Based on first-principle calculations and experiments, the electronic structure, magnetism, magnetocaloric effect and cold storage properties of HoCu_2-xNi_x (x=0.05–0.5) compounds have been investigated. The theoretical calculations revealed that the magnetic interactions of the HoCu_2-xNi_x compounds were gradually transformed to ferromagnetic states when the Ni element was added above 0.0625. In addition, the Ni element leads to a decreasing Fermi energy level, which results in a significant enhancement of orbital hybridization around the Fermi surface, which may be responsible for the magnetic jump.
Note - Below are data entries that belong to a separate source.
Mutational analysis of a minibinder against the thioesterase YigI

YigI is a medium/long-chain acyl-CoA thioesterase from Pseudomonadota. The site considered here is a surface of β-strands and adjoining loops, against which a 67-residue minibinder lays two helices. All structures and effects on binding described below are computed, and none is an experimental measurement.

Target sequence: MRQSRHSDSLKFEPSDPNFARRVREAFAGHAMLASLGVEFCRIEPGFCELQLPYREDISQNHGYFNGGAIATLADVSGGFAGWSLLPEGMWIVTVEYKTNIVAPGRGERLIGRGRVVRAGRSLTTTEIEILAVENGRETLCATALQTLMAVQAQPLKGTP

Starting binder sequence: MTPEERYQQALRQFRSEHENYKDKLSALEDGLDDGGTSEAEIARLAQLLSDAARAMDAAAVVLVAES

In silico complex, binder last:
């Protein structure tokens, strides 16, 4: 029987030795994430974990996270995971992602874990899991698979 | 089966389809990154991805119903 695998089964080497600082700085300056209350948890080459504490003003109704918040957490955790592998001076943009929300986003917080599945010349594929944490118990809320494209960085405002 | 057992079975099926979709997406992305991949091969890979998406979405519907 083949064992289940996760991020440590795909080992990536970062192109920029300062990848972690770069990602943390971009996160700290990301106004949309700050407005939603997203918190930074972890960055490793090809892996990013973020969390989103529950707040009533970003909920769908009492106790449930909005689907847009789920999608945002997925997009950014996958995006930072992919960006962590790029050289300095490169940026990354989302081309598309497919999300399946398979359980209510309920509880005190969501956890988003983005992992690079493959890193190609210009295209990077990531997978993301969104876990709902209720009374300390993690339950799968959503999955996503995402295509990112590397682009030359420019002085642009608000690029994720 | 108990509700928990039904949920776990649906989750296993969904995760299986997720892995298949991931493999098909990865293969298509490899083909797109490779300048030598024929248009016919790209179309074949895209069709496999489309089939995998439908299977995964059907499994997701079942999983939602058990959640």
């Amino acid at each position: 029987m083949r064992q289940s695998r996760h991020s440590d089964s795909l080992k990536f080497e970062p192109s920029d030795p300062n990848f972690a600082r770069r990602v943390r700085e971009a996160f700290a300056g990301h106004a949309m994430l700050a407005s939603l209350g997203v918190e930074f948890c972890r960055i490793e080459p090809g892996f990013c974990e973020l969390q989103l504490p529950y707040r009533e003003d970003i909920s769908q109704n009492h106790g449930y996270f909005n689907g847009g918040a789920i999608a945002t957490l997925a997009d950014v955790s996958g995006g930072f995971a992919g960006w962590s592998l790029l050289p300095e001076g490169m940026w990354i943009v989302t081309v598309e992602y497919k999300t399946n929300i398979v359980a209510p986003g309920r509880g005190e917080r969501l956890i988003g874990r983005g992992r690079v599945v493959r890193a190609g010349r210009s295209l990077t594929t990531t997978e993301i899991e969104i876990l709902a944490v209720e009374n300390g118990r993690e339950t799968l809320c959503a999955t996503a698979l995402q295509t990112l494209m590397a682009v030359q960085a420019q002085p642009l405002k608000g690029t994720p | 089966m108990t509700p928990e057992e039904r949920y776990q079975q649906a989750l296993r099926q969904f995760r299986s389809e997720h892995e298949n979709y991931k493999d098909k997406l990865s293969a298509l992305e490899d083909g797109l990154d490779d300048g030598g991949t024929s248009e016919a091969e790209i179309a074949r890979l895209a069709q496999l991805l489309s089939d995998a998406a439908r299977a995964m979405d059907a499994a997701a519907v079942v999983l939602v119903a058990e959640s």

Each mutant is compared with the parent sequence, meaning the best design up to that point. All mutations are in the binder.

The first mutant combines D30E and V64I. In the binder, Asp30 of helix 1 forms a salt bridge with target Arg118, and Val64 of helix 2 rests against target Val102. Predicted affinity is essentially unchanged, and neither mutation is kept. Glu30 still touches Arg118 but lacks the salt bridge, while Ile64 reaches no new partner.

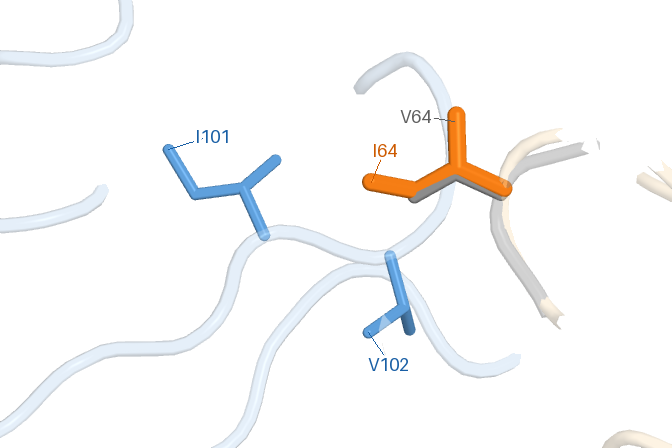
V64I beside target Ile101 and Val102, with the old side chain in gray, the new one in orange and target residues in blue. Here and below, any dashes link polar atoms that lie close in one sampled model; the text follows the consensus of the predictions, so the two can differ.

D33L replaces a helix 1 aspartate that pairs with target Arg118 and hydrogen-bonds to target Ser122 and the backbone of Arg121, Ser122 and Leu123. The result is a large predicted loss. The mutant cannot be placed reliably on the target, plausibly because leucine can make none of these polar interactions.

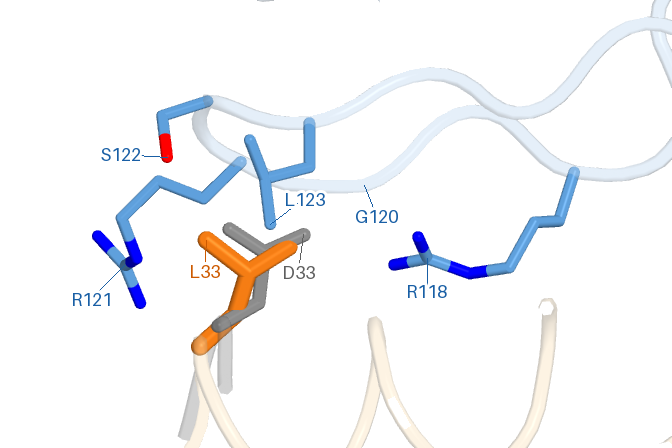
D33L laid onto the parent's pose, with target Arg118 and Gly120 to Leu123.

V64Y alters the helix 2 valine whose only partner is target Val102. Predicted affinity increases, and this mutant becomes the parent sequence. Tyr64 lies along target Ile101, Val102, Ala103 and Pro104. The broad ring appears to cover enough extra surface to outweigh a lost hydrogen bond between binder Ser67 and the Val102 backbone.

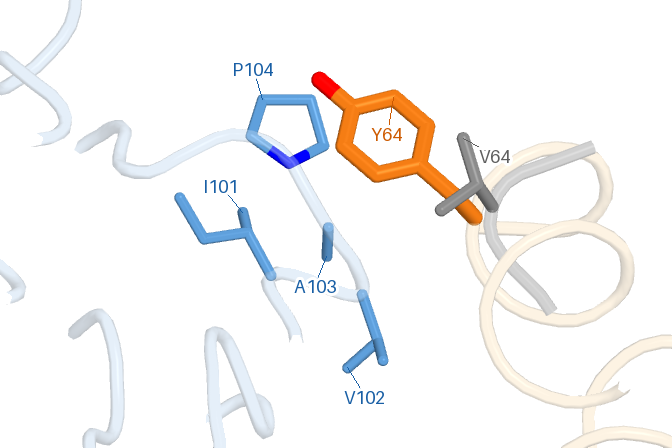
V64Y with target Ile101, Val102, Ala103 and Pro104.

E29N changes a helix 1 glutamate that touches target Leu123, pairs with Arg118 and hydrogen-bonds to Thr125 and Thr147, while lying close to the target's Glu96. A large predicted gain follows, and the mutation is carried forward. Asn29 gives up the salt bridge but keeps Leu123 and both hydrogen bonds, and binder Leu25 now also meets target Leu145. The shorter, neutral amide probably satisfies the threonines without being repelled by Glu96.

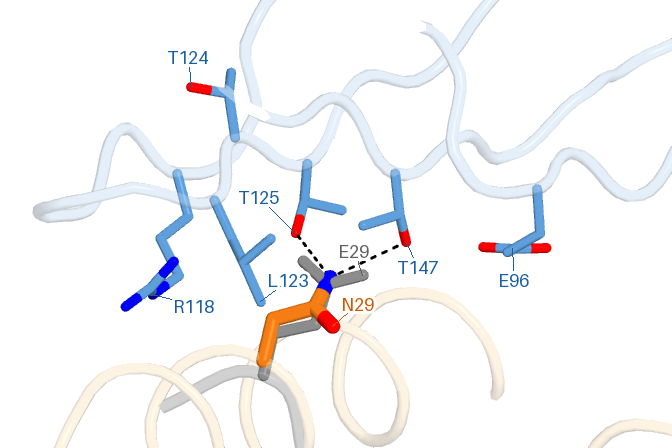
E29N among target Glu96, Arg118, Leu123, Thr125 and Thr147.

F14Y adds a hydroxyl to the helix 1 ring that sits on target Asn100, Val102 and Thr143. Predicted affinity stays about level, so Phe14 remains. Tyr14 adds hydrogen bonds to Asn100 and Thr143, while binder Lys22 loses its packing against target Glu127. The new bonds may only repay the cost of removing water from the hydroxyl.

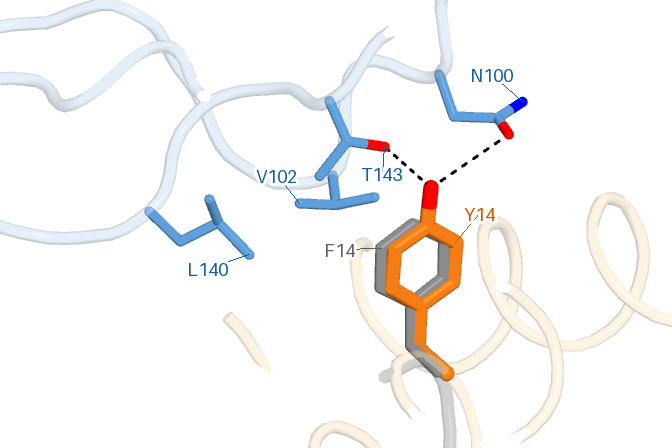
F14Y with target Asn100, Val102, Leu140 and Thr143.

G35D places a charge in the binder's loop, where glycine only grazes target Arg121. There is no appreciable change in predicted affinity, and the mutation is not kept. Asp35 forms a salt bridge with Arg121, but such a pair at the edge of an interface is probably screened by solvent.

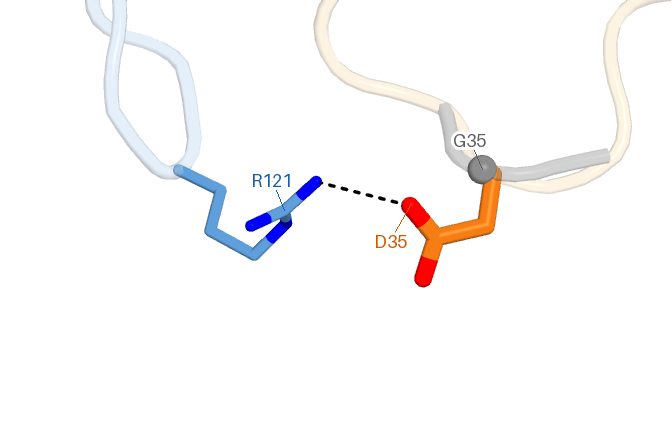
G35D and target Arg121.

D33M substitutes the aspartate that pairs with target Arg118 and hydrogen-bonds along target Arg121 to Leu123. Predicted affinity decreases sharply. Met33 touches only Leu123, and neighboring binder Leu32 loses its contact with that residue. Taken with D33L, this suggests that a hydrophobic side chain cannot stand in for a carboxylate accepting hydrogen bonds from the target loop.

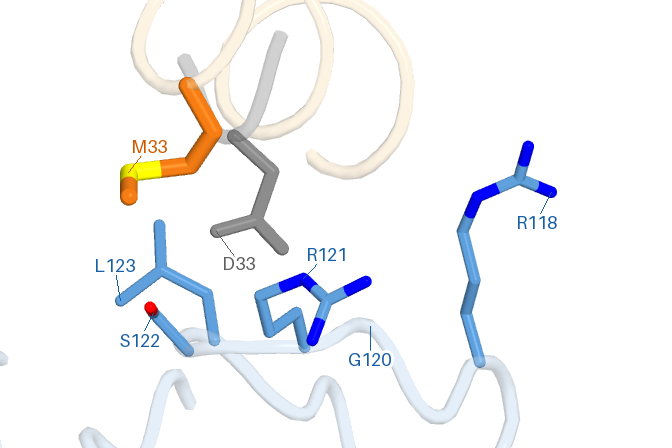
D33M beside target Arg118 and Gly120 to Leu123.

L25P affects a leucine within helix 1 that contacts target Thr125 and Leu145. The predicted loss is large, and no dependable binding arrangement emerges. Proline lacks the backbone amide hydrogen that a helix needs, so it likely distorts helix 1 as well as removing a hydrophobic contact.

The magnetic phase transition temperatures of the HoCu_1.75Ni_0.25 and HoCu_1.5Ni_0.5 compounds are 14.4 K and 26.0 K, respectively. The ferromagnetic state transition is responsible for the excellent magnetocaloric effect of the HoCu_2-xNi_x compounds under low magnetic fields. The maximum magnetic entropy changes of the HoCu_1.75Ni_0.25 and HoCu_1.5Ni_0.5 compounds were 14.7 J/kg K and 11.5 J/kg under varying magnetic fields from 0 to 2 T. In addition, the Ni element make the HoCu₂ compound exhibit more excellent cold storage capability. The peak of specific heat capacities of HoCu_1.75Ni_0.25 and HoCu_1.5Ni_0.5 compounds were 0.6 J/cm⁻³K⁻¹ and 0.9 J/cm⁻³K⁻¹ under 0 T. The present results indicate that HoCu_2-xNi_x (x=0.05–0.5) compounds have promising applications in cryogenic cold storage and magnetic refrigeration.